Return the run of lines below that opens with the line containing "Gly41Pro, at the" and closes with the line containing "# Reshaping a", keeping each one exact.

[Records to process Boundary: Start]

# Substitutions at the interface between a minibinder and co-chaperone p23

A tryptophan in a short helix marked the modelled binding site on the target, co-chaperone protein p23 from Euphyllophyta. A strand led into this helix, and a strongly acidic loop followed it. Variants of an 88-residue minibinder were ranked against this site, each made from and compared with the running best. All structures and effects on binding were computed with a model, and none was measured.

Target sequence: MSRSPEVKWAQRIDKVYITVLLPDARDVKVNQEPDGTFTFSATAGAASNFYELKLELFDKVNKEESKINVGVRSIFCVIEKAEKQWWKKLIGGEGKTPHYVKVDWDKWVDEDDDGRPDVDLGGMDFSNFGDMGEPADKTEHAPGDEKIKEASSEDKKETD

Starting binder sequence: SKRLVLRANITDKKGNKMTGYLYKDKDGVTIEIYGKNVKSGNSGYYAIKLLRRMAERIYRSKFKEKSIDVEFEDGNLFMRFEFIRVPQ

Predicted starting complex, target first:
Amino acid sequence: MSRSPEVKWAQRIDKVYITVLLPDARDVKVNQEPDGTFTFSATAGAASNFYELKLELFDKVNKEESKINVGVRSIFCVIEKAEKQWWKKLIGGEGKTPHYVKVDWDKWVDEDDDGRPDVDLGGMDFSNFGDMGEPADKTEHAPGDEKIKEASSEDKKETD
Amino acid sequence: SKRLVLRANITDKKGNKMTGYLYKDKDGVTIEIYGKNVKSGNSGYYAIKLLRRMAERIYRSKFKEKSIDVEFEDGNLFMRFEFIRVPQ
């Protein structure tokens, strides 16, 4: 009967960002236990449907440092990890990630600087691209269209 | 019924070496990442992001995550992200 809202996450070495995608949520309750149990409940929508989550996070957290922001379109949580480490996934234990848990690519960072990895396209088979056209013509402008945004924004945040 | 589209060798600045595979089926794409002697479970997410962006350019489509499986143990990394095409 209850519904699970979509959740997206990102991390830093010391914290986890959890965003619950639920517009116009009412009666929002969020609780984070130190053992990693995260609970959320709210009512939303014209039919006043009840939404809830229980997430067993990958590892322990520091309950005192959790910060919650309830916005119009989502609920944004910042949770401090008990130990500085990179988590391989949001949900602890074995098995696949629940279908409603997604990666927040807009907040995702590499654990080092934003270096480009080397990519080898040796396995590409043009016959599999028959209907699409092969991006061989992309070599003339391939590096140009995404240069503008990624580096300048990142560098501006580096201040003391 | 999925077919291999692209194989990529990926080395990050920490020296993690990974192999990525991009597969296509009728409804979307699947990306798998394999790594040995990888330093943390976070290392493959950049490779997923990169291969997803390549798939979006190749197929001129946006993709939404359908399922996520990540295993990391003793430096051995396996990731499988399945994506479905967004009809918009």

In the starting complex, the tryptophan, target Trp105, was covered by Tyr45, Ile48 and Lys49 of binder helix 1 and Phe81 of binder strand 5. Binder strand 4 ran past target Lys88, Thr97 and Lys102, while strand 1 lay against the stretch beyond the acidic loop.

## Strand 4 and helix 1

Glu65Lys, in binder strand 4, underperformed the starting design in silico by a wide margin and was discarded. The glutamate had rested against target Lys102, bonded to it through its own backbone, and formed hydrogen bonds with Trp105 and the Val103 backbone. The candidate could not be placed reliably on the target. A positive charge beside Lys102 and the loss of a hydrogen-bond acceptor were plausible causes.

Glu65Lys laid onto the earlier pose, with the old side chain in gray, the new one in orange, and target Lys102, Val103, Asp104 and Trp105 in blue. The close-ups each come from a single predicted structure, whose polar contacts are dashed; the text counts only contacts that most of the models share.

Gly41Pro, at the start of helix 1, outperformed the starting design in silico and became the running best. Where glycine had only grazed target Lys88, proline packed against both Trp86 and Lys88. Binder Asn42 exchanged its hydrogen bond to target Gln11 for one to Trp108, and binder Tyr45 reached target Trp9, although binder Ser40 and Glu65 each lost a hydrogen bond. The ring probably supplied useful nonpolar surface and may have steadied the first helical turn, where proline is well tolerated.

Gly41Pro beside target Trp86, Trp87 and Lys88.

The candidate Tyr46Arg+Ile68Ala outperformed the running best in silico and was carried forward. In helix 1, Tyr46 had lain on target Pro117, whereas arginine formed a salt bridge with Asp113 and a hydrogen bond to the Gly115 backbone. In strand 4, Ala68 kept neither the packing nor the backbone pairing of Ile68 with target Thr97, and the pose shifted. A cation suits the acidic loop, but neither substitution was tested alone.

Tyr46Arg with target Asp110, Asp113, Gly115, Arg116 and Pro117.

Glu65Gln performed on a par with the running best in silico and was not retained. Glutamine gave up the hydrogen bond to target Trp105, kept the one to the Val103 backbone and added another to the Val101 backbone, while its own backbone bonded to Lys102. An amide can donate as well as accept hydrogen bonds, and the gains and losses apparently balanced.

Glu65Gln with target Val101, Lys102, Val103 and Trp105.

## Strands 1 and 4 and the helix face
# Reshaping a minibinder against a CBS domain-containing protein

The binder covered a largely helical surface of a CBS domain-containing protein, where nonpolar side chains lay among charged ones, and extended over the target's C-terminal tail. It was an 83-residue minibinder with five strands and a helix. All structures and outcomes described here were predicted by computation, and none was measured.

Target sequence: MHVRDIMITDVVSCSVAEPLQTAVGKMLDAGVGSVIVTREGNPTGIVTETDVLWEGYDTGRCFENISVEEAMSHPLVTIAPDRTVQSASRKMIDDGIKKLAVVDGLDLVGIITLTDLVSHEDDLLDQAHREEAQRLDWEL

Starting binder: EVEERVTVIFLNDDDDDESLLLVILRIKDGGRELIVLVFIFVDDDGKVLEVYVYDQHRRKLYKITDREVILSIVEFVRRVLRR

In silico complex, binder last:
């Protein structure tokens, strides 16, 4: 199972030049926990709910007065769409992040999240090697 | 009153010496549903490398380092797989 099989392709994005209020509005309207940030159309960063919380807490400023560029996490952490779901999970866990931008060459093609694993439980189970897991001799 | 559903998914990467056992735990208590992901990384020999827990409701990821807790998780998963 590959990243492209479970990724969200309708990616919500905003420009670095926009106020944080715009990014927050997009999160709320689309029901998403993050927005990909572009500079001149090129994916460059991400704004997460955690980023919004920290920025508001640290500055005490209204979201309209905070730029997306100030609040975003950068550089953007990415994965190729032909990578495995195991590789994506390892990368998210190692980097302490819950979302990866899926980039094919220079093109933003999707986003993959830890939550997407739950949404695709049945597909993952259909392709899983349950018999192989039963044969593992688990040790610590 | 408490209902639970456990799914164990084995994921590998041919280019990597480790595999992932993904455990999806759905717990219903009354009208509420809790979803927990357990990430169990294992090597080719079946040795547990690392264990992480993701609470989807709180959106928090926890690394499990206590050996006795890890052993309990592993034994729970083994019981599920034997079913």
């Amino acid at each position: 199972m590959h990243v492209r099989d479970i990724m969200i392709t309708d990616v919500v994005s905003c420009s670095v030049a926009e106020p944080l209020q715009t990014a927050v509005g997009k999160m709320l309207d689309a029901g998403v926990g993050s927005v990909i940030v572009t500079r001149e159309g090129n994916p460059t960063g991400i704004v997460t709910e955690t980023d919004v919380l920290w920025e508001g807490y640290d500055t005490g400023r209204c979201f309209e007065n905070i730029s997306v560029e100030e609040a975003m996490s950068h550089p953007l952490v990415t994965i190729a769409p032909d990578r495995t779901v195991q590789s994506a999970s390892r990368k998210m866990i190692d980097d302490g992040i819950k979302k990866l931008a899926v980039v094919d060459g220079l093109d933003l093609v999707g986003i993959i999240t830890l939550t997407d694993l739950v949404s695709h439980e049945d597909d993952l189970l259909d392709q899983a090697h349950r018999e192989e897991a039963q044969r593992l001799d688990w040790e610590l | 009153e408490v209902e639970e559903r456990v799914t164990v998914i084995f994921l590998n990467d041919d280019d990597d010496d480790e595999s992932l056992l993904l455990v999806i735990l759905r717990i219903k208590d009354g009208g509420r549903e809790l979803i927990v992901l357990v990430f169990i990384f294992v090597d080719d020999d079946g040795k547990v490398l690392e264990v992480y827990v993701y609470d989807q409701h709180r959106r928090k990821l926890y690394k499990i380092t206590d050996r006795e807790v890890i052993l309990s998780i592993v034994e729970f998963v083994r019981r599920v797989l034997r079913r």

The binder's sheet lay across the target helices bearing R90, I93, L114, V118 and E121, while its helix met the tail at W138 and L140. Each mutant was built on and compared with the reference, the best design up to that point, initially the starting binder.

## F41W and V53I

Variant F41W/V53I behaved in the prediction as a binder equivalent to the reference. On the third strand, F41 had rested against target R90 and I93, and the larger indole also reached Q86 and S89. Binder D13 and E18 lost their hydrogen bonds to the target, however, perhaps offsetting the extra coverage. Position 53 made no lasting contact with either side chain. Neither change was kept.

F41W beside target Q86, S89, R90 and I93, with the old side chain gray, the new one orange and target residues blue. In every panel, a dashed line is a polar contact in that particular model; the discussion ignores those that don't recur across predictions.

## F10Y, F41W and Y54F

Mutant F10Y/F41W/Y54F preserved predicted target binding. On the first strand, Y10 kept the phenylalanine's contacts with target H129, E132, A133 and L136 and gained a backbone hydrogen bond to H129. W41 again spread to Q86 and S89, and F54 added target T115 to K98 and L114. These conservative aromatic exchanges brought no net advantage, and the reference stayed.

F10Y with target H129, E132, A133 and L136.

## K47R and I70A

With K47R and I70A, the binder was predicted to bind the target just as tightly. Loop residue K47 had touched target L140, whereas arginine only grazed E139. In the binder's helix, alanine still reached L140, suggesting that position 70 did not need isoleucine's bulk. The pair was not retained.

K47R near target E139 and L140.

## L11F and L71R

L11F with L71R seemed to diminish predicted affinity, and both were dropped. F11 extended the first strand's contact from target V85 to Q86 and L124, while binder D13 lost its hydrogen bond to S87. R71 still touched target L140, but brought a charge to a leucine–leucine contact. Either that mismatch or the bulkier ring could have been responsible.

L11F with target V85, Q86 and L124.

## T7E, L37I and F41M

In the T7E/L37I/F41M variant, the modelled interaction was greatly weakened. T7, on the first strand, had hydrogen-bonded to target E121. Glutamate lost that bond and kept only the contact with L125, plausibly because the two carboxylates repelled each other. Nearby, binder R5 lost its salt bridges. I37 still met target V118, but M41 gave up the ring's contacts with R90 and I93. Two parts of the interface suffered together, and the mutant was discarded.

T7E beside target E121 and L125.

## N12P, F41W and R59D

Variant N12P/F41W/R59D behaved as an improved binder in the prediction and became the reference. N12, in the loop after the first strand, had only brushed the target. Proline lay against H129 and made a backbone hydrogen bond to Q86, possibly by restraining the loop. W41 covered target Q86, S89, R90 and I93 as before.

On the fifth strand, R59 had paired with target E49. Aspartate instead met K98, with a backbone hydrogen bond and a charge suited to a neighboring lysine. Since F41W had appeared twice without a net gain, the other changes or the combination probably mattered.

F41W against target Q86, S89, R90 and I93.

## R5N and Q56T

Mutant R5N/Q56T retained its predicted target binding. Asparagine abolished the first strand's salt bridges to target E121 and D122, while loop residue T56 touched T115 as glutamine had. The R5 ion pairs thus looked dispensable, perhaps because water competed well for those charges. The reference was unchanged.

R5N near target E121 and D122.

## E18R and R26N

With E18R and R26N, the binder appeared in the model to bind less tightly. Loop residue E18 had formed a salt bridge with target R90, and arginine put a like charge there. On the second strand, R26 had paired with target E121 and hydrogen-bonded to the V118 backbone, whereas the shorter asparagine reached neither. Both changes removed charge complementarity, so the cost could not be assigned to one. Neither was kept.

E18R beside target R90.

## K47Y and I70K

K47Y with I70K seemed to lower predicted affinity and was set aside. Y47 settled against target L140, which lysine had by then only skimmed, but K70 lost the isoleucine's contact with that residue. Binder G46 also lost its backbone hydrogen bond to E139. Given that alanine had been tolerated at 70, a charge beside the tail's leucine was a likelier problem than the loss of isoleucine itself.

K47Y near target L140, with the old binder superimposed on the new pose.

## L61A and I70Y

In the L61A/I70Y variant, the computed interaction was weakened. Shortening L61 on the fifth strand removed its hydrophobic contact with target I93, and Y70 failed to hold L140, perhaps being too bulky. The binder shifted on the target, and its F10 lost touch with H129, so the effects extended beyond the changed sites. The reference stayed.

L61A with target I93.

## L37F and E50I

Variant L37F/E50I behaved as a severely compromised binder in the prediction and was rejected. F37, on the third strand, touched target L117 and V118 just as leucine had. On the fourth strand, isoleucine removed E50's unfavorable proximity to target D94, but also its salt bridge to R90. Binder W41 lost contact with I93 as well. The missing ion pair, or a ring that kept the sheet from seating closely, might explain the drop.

[Records to process Boundary: End]

◆ Result
Gly41Pro, at the start of helix 1, outperformed the starting design in silico and became the running best. Where glycine had only grazed target Lys88, proline packed against both Trp86 and Lys88. Binder Asn42 exchanged its hydrogen bond to target Gln11 for one to Trp108, and binder Tyr45 reached target Trp9, although binder Ser40 and Glu65 each lost a hydrogen bond. The ring probably supplied useful nonpolar surface and may have steadied the first helical turn, where proline is well tolerated.

Gly41Pro beside target Trp86, Trp87 and Lys88.

The candidate Tyr46Arg+Ile68Ala outperformed the running best in silico and was carried forward. In helix 1, Tyr46 had lain on target Pro117, whereas arginine formed a salt bridge with Asp113 and a hydrogen bond to the Gly115 backbone. In strand 4, Ala68 kept neither the packing nor the backbone pairing of Ile68 with target Thr97, and the pose shifted. A cation suits the acidic loop, but neither substitution was tested alone.

Tyr46Arg with target Asp110, Asp113, Gly115, Arg116 and Pro117.

Glu65Gln performed on a par with the running best in silico and was not retained. Glutamine gave up the hydrogen bond to target Trp105, kept the one to the Val103 backbone and added another to the Val101 backbone, while its own backbone bonded to Lys102. An amide can donate as well as accept hydrogen bonds, and the gains and losses apparently balanced.

Glu65Gln with target Val101, Lys102, Val103 and Trp105.

## Strands 1 and 4 and the helix face
# Reshaping a minibinder against a CBS domain-containing protein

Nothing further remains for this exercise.